→ **BRIEF**: For the data below, give the number of lines containing "transfer" and nothing more.

Top of INFORMATION SUPPLIED

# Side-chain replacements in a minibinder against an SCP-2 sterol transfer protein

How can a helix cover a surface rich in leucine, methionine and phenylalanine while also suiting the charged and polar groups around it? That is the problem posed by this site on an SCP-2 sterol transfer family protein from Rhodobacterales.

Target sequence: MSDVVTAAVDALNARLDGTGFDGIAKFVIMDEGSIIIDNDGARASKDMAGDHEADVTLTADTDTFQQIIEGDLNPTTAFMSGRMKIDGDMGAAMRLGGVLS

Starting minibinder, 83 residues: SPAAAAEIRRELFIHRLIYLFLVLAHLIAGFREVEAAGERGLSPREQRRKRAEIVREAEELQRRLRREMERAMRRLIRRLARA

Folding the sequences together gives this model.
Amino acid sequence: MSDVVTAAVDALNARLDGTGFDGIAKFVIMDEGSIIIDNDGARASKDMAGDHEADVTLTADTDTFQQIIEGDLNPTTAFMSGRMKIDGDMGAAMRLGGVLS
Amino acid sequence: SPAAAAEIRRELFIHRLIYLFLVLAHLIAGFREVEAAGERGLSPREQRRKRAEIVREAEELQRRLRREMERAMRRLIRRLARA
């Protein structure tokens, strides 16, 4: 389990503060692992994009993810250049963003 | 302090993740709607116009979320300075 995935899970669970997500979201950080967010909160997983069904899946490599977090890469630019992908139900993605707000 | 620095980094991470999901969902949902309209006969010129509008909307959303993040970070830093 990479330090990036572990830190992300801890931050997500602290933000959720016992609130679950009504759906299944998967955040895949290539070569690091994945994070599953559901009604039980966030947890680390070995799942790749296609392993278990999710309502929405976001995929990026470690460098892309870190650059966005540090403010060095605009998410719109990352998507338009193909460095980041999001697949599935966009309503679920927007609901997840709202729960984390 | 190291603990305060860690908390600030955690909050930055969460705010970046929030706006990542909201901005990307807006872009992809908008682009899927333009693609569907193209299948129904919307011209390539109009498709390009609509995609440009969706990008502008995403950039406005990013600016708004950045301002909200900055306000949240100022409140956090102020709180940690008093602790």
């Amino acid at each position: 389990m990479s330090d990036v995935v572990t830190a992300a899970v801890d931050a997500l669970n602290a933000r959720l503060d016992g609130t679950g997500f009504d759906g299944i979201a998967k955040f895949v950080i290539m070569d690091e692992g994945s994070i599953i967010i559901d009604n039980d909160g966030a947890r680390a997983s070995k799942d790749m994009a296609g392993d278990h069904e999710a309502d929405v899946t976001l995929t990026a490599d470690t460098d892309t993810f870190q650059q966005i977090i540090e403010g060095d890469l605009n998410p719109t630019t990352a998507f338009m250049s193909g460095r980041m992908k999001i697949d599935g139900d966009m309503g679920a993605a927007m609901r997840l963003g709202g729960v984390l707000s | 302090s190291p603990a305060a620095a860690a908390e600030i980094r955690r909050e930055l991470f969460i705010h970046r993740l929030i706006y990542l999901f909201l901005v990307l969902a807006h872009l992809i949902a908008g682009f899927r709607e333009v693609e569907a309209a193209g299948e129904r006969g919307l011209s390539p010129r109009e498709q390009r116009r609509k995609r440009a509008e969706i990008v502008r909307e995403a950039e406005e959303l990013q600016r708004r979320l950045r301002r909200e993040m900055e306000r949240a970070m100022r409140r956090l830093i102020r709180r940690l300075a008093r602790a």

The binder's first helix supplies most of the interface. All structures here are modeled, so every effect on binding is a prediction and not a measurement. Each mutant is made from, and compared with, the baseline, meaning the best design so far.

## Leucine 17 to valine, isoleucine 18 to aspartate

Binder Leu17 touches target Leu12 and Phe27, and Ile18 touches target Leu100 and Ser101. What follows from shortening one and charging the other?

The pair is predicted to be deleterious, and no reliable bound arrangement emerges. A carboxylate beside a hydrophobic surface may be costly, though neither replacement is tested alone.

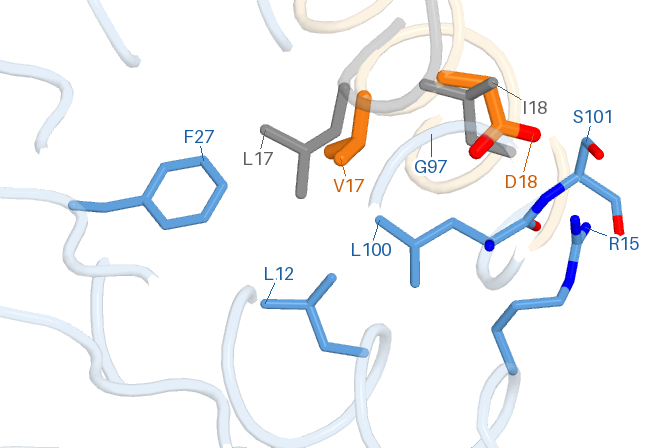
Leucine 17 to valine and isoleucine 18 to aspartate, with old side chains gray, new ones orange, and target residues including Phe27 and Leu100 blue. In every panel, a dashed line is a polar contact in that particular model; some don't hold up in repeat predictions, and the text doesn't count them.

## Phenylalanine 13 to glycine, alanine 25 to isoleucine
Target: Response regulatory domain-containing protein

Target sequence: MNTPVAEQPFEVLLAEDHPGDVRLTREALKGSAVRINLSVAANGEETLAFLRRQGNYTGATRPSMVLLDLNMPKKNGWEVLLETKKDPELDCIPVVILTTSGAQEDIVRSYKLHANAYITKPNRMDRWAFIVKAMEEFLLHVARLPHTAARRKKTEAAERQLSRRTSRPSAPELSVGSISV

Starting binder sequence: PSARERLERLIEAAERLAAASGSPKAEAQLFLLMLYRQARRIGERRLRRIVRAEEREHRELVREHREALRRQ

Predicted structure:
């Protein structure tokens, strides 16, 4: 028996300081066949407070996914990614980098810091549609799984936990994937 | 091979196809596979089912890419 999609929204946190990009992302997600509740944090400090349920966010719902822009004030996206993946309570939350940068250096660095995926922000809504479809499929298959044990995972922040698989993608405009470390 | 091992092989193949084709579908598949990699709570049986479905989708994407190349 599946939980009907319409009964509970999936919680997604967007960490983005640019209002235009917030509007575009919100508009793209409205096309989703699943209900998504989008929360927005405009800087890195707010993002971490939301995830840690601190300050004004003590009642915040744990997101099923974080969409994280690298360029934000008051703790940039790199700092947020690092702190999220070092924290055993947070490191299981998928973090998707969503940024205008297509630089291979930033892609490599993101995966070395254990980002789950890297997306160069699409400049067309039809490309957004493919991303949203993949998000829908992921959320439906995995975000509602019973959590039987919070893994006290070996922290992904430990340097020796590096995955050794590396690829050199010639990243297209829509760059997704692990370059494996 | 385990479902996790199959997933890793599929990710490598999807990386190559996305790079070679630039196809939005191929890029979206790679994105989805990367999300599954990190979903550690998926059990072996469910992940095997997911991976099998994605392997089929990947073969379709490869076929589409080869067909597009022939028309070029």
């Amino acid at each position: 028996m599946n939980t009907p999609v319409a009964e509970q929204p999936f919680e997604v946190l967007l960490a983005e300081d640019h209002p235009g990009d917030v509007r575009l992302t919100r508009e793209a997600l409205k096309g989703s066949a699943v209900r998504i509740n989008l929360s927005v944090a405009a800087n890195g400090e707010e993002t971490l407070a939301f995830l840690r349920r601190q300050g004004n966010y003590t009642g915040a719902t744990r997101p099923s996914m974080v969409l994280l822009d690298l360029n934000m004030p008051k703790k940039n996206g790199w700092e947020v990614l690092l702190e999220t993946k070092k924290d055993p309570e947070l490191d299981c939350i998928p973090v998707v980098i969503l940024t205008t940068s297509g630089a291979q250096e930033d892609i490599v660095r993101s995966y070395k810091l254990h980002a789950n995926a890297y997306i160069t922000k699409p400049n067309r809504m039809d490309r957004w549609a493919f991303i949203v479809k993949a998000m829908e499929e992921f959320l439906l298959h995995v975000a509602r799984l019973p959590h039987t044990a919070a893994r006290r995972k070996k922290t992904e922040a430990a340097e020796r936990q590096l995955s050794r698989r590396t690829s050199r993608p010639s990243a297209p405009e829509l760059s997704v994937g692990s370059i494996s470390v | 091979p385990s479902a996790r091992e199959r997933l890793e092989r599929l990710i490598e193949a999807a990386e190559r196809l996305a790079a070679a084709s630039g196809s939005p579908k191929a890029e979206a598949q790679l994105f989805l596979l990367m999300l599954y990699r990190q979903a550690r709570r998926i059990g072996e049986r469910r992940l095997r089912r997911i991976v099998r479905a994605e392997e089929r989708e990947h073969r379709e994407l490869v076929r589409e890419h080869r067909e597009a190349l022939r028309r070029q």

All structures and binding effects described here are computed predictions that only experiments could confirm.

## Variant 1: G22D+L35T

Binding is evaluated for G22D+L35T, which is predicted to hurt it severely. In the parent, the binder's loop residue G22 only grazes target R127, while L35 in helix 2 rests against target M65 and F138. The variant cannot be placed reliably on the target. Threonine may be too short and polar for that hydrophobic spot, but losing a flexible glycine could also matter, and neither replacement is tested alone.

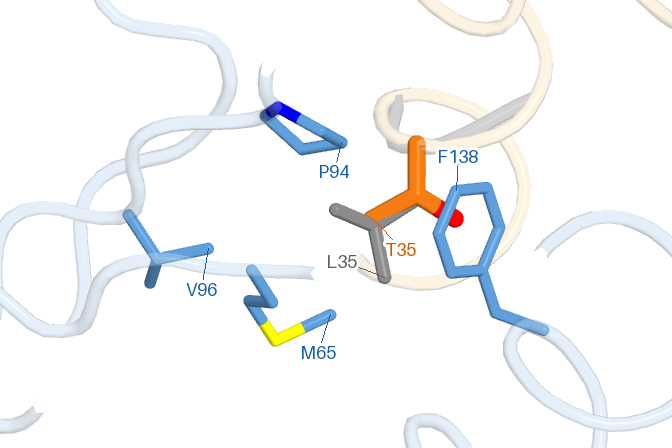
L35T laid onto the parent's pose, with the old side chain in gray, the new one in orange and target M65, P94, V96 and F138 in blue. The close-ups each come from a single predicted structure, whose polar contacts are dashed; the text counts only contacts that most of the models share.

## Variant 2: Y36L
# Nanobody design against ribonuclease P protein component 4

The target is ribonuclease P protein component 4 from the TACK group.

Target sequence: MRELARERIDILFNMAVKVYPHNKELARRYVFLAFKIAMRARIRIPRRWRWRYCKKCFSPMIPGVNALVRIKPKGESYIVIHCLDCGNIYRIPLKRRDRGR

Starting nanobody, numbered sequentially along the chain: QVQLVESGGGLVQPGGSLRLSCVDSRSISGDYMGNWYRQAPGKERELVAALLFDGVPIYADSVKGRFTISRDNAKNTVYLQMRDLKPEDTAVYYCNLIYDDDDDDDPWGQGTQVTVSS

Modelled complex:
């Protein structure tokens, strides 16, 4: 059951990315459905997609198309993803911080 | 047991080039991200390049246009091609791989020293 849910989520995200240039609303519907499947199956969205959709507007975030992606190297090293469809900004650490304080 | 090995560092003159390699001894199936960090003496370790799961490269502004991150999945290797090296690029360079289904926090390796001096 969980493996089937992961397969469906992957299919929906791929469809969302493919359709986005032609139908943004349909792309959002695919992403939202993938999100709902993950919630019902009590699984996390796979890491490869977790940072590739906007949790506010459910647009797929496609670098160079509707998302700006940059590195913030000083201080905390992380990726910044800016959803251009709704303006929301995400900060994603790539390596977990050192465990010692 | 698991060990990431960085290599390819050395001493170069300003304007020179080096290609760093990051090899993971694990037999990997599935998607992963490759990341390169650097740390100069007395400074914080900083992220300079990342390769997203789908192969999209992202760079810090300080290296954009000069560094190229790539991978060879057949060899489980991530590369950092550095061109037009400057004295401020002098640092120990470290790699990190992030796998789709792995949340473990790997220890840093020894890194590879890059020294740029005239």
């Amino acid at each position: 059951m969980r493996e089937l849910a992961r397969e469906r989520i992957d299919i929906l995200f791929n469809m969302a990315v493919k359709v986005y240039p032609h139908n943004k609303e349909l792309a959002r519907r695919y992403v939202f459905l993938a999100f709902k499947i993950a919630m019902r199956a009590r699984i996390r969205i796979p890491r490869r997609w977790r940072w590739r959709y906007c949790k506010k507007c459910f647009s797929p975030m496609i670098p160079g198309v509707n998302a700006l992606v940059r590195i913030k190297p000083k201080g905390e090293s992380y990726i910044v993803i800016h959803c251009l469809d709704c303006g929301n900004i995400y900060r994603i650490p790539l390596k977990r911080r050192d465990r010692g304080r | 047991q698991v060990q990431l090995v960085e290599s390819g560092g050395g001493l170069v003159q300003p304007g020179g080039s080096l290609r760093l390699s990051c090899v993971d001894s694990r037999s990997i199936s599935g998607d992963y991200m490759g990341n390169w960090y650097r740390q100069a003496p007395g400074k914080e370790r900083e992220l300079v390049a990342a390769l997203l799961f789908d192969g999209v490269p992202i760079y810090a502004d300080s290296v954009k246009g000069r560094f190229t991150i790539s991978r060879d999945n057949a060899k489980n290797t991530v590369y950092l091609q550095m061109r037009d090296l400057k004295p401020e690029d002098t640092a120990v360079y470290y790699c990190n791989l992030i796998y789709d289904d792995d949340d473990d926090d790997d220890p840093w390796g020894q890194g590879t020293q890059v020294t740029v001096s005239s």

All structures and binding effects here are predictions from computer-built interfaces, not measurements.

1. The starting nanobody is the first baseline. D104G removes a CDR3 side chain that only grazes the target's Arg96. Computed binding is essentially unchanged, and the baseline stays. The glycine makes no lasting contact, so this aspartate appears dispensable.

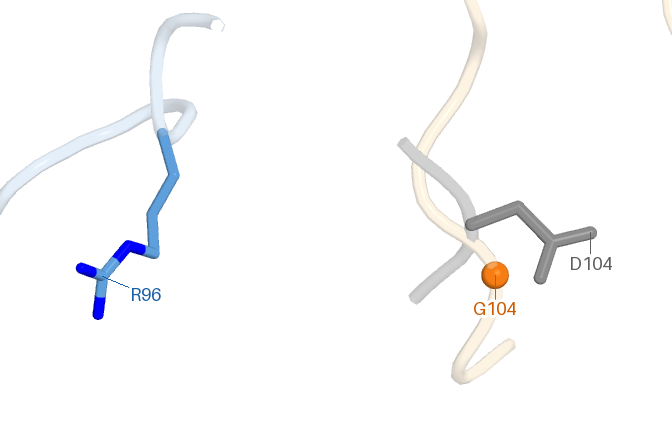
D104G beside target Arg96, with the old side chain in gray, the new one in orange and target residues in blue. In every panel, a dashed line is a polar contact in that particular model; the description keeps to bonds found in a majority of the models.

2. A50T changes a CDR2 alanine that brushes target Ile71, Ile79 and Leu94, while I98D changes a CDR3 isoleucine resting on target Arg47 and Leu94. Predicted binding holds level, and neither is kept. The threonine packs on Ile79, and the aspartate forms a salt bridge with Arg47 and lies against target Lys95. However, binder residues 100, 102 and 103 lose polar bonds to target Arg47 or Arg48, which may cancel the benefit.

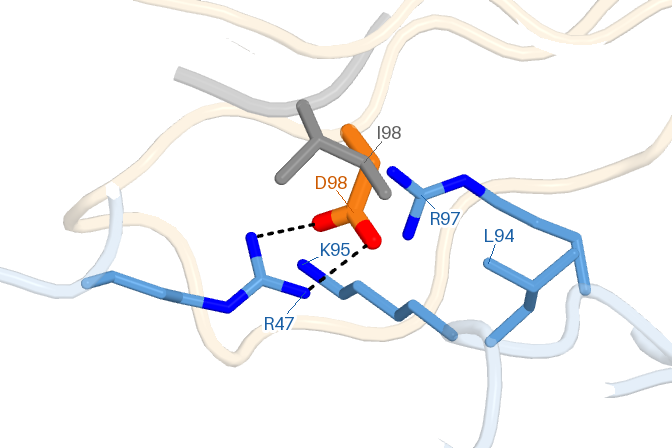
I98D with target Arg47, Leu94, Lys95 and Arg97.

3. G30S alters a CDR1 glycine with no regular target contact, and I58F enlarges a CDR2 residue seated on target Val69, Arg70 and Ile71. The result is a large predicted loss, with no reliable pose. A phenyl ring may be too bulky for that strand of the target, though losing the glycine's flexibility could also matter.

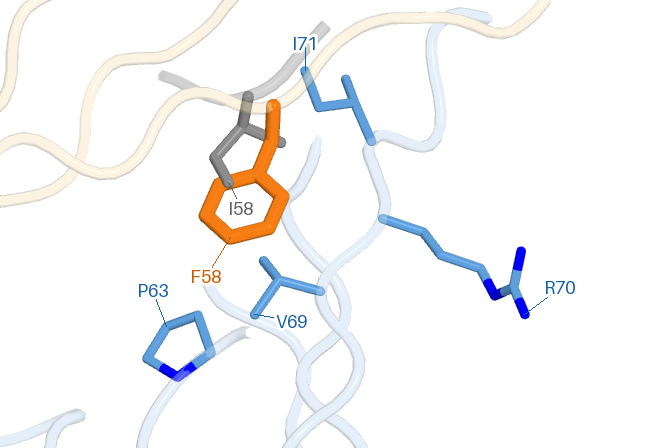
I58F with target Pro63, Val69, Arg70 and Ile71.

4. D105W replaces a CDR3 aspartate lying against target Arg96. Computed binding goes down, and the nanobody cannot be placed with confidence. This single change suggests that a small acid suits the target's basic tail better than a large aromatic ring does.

Bottom of INFORMATION SUPPLIED

→ **RESULT FOR THIS EXERCISE**: 2